From the early 19th century and on into the 20th, this system worked magically in fast-growing cities every bit as well as it did in the racial aristocracies of the states in the American South. There, of course, if blacks couldn’t vote, their needs need not be factored into the political equation. As a result, this was key to understanding the importance of voting rights, voter education and voter registration for civil rights activists right back at the beginning of the civil rights revolution.
In such settings, formal ideology was largely an afterthought. Throughout the many variations of party control, the fundamental mechanisms remained the same: effectively organise voters into geographic groups or distinctly ethnic ones; deliver services sufficiently enough to keep those voters and their families in line; and then guarantee enough votes through that process so as to keep a party in power. A low level of voter turnout effectively was a sign the system was working just fine, for as long as the governing party held onto its majority.
Alternatively, by the end of the 19th century, the impetus for the first mass mobilisation parties began to grow. This came from the growing industrialisation that continued to bring ever more workers into cities. The resulting modern economy bred a workers’ unionisation movement, often in tandem with socialist ideologies to underscore the demands for broader social, political and economic change. Or, as in Russia, such ideology served to generate a vanguard party that was determined to drag the workers into becoming a revolutionary force for change.
But all of these systems largely depended on political parties being able to hold some kind of monopoly over the political attitudes, ideals, desires and actions of their supporters. To control the game, political parties had to shape the way citizens saw the political system and to provide just enough of a payoff so that the fundamental system could safely stay in place. More cynical (or more clear-eyed) observers like Vilfredo Pareto and Gaetano Mosca in the early 20th century argued the circulation of elites in a polity made sure that while the political parties might alternate in power, or even change their shape and publicly articulated goals, the elite in a society maintained control – even if such a thing was not immediately visible from the outside of that elite circle.
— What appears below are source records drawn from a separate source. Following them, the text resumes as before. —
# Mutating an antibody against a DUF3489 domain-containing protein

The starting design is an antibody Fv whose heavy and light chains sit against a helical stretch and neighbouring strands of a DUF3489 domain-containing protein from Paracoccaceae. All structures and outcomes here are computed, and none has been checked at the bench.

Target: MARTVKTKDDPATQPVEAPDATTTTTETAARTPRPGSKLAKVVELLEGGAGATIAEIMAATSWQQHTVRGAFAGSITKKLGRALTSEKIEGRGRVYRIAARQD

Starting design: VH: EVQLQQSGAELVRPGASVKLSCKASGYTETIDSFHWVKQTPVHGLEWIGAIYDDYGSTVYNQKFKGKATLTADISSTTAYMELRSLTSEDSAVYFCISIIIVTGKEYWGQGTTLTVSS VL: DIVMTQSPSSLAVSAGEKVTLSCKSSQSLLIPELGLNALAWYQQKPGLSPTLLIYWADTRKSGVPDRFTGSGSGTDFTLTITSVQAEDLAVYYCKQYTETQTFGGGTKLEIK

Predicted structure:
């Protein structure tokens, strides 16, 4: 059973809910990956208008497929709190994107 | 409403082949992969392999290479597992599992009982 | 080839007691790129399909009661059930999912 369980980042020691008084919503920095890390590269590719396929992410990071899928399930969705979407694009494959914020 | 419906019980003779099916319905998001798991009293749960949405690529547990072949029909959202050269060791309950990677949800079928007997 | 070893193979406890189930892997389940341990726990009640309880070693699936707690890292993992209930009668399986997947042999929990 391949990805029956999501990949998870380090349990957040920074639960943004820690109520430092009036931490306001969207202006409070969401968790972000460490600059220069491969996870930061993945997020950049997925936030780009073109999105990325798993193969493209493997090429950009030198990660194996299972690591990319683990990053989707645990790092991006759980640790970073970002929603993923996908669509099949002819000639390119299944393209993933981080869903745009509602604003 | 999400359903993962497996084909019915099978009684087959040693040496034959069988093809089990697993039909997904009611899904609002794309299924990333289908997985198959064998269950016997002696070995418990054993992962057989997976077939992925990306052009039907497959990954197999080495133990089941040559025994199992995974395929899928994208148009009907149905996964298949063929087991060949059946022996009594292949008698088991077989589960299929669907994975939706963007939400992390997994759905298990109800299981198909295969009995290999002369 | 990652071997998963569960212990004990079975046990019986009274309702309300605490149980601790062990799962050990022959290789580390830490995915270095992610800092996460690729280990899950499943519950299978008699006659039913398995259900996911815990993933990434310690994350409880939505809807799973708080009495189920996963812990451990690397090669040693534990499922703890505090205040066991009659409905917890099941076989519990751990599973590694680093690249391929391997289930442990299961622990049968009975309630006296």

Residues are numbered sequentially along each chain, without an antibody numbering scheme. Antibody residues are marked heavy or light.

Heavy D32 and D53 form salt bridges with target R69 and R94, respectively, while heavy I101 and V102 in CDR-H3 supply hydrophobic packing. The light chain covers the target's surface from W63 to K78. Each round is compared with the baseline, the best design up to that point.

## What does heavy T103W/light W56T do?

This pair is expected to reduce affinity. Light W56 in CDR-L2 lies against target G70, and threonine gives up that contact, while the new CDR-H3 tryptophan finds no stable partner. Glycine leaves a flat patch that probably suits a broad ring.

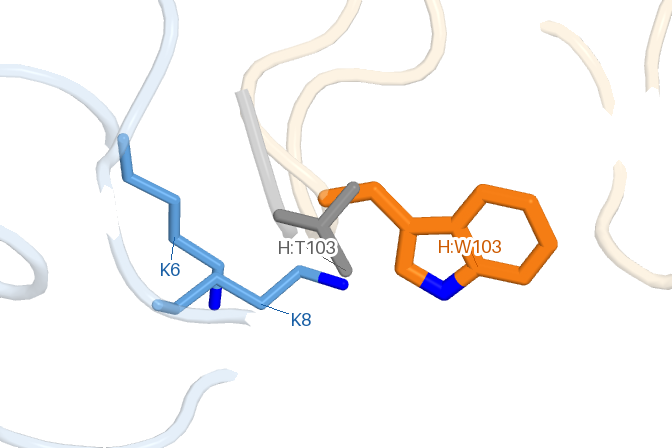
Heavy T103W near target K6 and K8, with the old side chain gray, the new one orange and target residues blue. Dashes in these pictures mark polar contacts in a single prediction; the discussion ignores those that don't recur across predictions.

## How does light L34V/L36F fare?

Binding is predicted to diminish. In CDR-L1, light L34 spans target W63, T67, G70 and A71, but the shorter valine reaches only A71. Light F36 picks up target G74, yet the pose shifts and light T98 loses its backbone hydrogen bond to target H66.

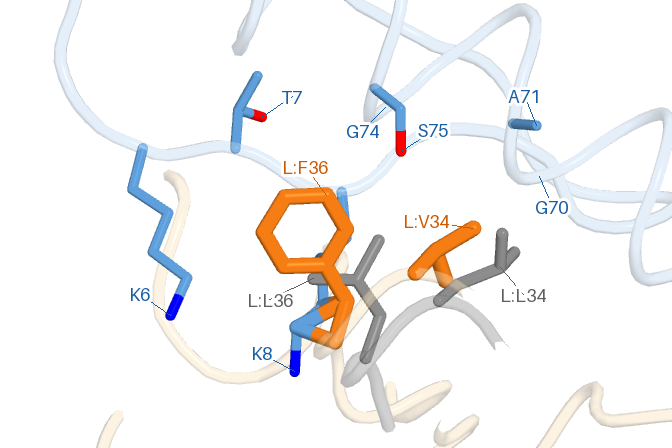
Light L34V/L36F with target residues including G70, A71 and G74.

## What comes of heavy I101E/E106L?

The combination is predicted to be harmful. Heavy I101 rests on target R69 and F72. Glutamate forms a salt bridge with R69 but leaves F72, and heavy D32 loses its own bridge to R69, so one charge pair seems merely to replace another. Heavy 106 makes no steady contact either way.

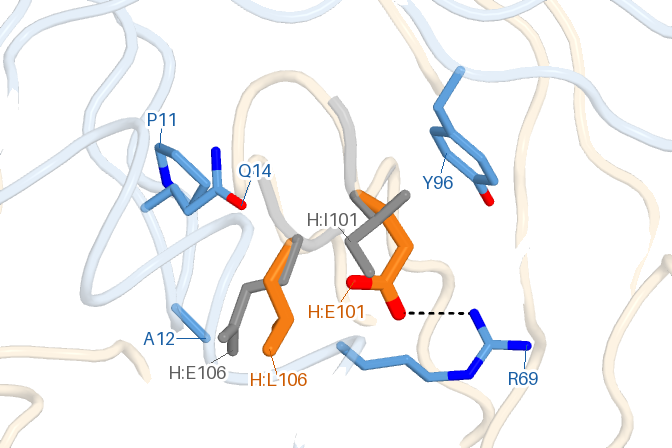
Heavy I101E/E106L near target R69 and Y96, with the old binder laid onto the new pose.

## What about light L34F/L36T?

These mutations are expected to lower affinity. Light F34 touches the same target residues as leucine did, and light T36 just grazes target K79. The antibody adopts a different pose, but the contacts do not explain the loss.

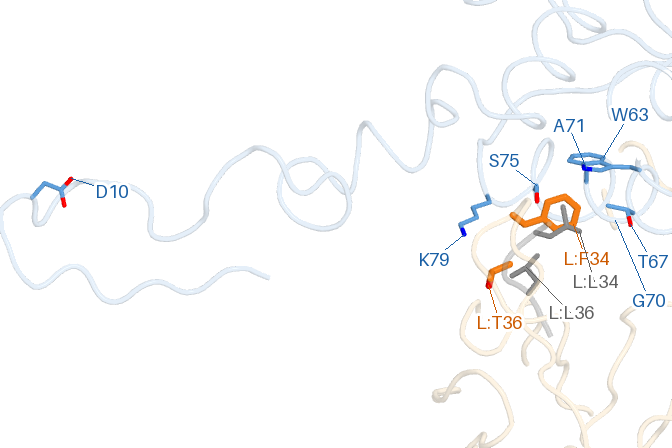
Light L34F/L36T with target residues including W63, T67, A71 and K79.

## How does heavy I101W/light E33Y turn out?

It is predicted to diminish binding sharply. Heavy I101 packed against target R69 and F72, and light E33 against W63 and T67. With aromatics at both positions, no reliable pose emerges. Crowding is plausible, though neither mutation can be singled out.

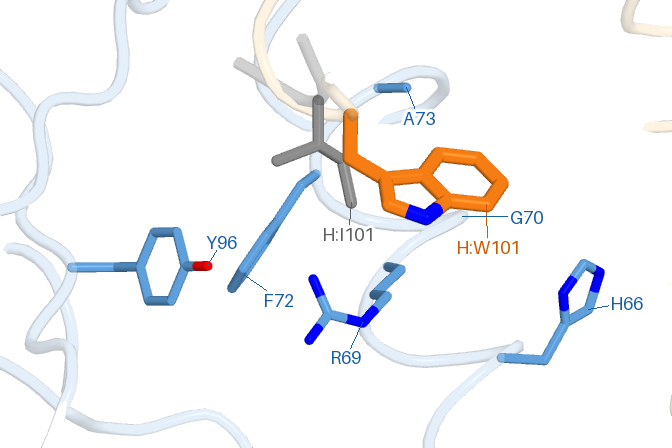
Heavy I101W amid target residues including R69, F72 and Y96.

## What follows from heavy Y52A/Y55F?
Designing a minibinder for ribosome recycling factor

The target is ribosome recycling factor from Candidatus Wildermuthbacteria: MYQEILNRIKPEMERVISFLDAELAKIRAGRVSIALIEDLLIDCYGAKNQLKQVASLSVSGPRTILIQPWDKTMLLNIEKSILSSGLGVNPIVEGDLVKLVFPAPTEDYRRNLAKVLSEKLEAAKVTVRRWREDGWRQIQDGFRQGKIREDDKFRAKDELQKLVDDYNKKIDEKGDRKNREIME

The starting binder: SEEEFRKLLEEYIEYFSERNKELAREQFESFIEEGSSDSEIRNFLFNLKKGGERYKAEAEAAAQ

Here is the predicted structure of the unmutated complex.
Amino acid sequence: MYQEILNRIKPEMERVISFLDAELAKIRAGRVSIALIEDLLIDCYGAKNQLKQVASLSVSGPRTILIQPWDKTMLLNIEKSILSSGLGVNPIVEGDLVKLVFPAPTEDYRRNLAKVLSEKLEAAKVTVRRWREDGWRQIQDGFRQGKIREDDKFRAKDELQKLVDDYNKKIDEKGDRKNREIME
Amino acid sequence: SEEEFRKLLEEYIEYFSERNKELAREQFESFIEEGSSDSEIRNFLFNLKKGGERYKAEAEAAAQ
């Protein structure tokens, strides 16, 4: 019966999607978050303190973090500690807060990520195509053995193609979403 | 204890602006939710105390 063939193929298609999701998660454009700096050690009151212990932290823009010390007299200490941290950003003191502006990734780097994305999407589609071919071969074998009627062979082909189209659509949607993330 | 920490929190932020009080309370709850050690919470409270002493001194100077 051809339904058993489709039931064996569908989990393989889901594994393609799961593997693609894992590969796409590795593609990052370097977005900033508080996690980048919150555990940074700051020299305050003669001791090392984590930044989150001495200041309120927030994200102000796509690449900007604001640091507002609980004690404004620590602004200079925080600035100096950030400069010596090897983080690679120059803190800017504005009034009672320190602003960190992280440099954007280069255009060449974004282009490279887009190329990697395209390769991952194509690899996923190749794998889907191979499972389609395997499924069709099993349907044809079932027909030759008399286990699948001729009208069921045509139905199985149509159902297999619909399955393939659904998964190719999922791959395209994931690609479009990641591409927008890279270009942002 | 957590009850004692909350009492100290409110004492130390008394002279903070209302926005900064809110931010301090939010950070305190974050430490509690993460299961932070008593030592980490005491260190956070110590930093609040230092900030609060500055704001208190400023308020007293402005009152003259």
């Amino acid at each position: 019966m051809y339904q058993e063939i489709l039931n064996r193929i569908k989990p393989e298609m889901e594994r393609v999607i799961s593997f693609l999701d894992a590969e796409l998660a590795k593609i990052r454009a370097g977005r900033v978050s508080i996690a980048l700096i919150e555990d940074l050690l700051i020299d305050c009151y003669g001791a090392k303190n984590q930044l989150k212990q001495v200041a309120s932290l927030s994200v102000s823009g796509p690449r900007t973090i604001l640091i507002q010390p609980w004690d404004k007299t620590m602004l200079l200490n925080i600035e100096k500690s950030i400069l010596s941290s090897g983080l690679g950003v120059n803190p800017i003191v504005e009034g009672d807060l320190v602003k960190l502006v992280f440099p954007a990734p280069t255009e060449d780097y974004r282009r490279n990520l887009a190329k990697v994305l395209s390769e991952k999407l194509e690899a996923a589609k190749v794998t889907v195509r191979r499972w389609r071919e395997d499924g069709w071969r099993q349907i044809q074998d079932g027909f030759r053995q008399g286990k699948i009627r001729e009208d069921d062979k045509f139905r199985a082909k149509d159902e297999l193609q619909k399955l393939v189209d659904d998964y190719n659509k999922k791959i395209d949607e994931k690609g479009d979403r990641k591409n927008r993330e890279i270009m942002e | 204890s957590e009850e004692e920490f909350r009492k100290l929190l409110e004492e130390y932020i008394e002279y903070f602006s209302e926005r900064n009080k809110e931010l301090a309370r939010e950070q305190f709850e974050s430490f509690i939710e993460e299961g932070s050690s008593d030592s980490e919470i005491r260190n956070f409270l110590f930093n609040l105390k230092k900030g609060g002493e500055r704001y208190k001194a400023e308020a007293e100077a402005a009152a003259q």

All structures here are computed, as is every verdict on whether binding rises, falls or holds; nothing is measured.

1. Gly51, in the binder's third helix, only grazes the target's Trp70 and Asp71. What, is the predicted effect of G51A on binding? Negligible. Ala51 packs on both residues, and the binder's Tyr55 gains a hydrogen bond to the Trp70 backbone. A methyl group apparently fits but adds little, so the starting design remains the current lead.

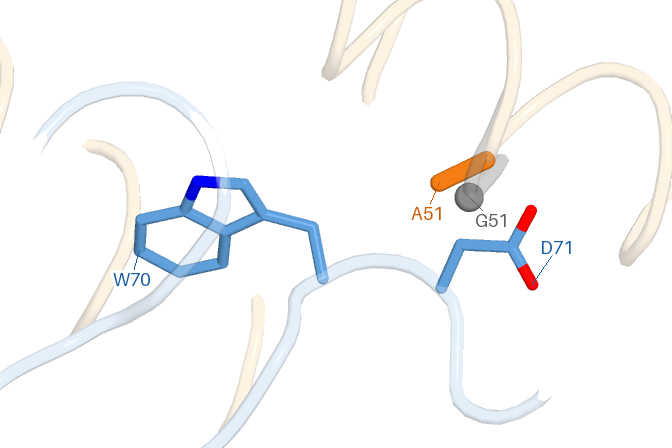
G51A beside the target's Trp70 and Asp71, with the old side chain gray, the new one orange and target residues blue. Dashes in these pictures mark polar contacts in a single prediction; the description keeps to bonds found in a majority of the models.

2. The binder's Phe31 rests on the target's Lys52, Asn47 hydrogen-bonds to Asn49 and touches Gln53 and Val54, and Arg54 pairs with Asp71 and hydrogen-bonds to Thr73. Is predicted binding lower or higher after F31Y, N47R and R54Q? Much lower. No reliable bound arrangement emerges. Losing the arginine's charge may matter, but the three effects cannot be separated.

Populists – from Louisiana’s governor Huey Long to Argentina’s president Juan Peron, from Italia’s Il Duce Benito Mussolini to Germany’s Fuhrer Adolph Hitler – all knew that if they were to seize power successfully for whatever they actually hoped to achieve, they needed to do so from outside their respective nations’ traditional political structures. Accordingly, their fundamental challenge was to create an entirely new mass party that fed upon the real (or imagined) grievances of a population. Alternatively, if not an entirely new party, they elected to carry out a kind of hostile takeover of an already-established political party, and then reshape the political structure to their own purposes.
Until recently, this depended on the ability to conjure up mass demonstrations in front of government buildings, to stage a vast march as with Mussolini’s March on Rome, to carry out massive night-time, torchlight parades, or to organise stadium-filling mass gatherings. Eventually, for some “gifted” performers, radio became the medium that magnified their message, transcending distance and delivering the message to millions simultaneously, wherever potential supporters might be. More recently still, of course, television has been a way to reach potential adherents and supporters – especially if the media will be one’s willing servant in carrying visual proof of the power of the movement.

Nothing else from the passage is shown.